=== Begin Enclosure ===
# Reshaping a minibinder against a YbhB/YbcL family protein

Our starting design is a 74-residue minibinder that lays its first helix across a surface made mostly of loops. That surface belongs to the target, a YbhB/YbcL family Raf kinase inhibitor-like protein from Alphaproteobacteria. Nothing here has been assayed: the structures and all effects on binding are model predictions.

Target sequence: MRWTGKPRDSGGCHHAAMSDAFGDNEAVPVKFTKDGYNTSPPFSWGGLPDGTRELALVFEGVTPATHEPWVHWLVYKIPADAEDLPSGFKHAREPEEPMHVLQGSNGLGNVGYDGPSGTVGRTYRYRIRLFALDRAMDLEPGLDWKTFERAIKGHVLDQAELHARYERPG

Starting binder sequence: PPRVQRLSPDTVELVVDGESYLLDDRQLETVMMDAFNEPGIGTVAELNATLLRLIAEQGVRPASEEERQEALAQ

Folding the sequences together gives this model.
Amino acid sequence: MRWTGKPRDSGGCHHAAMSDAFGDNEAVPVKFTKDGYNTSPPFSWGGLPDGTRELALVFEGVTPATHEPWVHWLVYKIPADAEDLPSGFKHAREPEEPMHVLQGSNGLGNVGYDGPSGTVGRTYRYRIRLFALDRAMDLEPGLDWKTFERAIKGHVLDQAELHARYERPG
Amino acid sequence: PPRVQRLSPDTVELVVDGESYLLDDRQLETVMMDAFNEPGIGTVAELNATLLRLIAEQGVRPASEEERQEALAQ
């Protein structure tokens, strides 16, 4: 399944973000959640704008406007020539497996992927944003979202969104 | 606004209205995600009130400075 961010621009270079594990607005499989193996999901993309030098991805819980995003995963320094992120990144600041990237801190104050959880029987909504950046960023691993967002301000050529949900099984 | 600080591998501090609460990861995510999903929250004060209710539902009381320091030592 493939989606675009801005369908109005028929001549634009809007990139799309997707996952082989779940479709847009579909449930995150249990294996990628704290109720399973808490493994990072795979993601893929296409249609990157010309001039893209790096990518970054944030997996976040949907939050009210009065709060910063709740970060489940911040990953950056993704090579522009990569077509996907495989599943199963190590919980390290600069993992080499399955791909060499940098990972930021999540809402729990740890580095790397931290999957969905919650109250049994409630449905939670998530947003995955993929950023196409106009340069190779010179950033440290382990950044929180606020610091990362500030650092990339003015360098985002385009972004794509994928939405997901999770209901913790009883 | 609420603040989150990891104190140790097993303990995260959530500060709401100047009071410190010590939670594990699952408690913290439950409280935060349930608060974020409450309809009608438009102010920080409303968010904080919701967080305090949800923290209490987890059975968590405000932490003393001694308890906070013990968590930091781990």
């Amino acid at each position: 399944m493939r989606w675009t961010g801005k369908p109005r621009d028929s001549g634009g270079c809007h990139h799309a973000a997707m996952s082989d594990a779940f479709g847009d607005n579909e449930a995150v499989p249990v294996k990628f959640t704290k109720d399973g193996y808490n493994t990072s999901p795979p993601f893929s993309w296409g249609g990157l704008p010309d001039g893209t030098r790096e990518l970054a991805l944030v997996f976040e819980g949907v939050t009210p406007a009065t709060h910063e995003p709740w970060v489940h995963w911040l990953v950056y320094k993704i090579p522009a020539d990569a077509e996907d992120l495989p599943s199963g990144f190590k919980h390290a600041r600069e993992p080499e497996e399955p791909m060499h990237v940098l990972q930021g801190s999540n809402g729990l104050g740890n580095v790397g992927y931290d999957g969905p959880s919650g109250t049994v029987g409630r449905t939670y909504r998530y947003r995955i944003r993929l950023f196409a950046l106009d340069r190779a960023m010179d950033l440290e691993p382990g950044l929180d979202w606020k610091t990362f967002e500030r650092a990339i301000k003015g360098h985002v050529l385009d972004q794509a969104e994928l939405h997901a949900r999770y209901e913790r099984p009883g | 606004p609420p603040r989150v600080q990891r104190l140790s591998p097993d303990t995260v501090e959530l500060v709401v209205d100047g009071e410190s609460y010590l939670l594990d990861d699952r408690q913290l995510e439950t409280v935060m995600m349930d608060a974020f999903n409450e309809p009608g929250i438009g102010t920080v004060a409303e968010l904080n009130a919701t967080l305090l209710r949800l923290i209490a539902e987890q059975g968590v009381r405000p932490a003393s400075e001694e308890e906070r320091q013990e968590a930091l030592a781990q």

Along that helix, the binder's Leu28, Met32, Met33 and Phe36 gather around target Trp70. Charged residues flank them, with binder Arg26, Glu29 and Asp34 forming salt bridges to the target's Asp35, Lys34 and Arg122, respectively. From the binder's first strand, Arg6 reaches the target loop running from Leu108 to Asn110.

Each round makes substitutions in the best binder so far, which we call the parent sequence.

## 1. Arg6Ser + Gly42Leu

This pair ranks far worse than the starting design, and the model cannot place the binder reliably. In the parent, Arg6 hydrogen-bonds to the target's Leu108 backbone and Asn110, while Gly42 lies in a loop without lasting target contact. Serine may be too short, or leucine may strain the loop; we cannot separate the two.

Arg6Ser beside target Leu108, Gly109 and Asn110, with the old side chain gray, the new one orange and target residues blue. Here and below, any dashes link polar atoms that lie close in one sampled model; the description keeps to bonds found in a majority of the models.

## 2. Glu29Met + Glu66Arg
=== End Enclosure ===
▶ [Task description] A complete, exact copy of the material is required.

▶ [Response area]
# Reshaping a minibinder against a YbhB/YbcL family protein

Our starting design is a 74-residue minibinder that lays its first helix across a surface made mostly of loops. That surface belongs to the target, a YbhB/YbcL family Raf kinase inhibitor-like protein from Alphaproteobacteria. Nothing here has been assayed: the structures and all effects on binding are model predictions.

Target sequence: MRWTGKPRDSGGCHHAAMSDAFGDNEAVPVKFTKDGYNTSPPFSWGGLPDGTRELALVFEGVTPATHEPWVHWLVYKIPADAEDLPSGFKHAREPEEPMHVLQGSNGLGNVGYDGPSGTVGRTYRYRIRLFALDRAMDLEPGLDWKTFERAIKGHVLDQAELHARYERPG

Starting binder sequence: PPRVQRLSPDTVELVVDGESYLLDDRQLETVMMDAFNEPGIGTVAELNATLLRLIAEQGVRPASEEERQEALAQ

Folding the sequences together gives this model.
Amino acid sequence: MRWTGKPRDSGGCHHAAMSDAFGDNEAVPVKFTKDGYNTSPPFSWGGLPDGTRELALVFEGVTPATHEPWVHWLVYKIPADAEDLPSGFKHAREPEEPMHVLQGSNGLGNVGYDGPSGTVGRTYRYRIRLFALDRAMDLEPGLDWKTFERAIKGHVLDQAELHARYERPG
Amino acid sequence: PPRVQRLSPDTVELVVDGESYLLDDRQLETVMMDAFNEPGIGTVAELNATLLRLIAEQGVRPASEEERQEALAQ
């Protein structure tokens, strides 16, 4: 399944973000959640704008406007020539497996992927944003979202969104 | 606004209205995600009130400075 961010621009270079594990607005499989193996999901993309030098991805819980995003995963320094992120990144600041990237801190104050959880029987909504950046960023691993967002301000050529949900099984 | 600080591998501090609460990861995510999903929250004060209710539902009381320091030592 493939989606675009801005369908109005028929001549634009809007990139799309997707996952082989779940479709847009579909449930995150249990294996990628704290109720399973808490493994990072795979993601893929296409249609990157010309001039893209790096990518970054944030997996976040949907939050009210009065709060910063709740970060489940911040990953950056993704090579522009990569077509996907495989599943199963190590919980390290600069993992080499399955791909060499940098990972930021999540809402729990740890580095790397931290999957969905919650109250049994409630449905939670998530947003995955993929950023196409106009340069190779010179950033440290382990950044929180606020610091990362500030650092990339003015360098985002385009972004794509994928939405997901999770209901913790009883 | 609420603040989150990891104190140790097993303990995260959530500060709401100047009071410190010590939670594990699952408690913290439950409280935060349930608060974020409450309809009608438009102010920080409303968010904080919701967080305090949800923290209490987890059975968590405000932490003393001694308890906070013990968590930091781990």
């Amino acid at each position: 399944m493939r989606w675009t961010g801005k369908p109005r621009d028929s001549g634009g270079c809007h990139h799309a973000a997707m996952s082989d594990a779940f479709g847009d607005n579909e449930a995150v499989p249990v294996k990628f959640t704290k109720d399973g193996y808490n493994t990072s999901p795979p993601f893929s993309w296409g249609g990157l704008p010309d001039g893209t030098r790096e990518l970054a991805l944030v997996f976040e819980g949907v939050t009210p406007a009065t709060h910063e995003p709740w970060v489940h995963w911040l990953v950056y320094k993704i090579p522009a020539d990569a077509e996907d992120l495989p599943s199963g990144f190590k919980h390290a600041r600069e993992p080499e497996e399955p791909m060499h990237v940098l990972q930021g801190s999540n809402g729990l104050g740890n580095v790397g992927y931290d999957g969905p959880s919650g109250t049994v029987g409630r449905t939670y909504r998530y947003r995955i944003r993929l950023f196409a950046l106009d340069r190779a960023m010179d950033l440290e691993p382990g950044l929180d979202w606020k610091t990362f967002e500030r650092a990339i301000k003015g360098h985002v050529l385009d972004q794509a969104e994928l939405h997901a949900r999770y209901e913790r099984p009883g | 606004p609420p603040r989150v600080q990891r104190l140790s591998p097993d303990t995260v501090e959530l500060v709401v209205d100047g009071e410190s609460y010590l939670l594990d990861d699952r408690q913290l995510e439950t409280v935060m995600m349930d608060a974020f999903n409450e309809p009608g929250i438009g102010t920080v004060a409303e968010l904080n009130a919701t967080l305090l209710r949800l923290i209490a539902e987890q059975g968590v009381r405000p932490a003393s400075e001694e308890e906070r320091q013990e968590a930091l030592a781990q």

Along that helix, the binder's Leu28, Met32, Met33 and Phe36 gather around target Trp70. Charged residues flank them, with binder Arg26, Glu29 and Asp34 forming salt bridges to the target's Asp35, Lys34 and Arg122, respectively. From the binder's first strand, Arg6 reaches the target loop running from Leu108 to Asn110.

Each round makes substitutions in the best binder so far, which we call the parent sequence.

## 1. Arg6Ser + Gly42Leu

This pair ranks far worse than the starting design, and the model cannot place the binder reliably. In the parent, Arg6 hydrogen-bonds to the target's Leu108 backbone and Asn110, while Gly42 lies in a loop without lasting target contact. Serine may be too short, or leucine may strain the loop; we cannot separate the two.

Arg6Ser beside target Leu108, Gly109 and Asn110, with the old side chain gray, the new one orange and target residues blue. Here and below, any dashes link polar atoms that lie close in one sampled model; the description keeps to bonds found in a majority of the models.

## 2. Glu29Met + Glu66Arg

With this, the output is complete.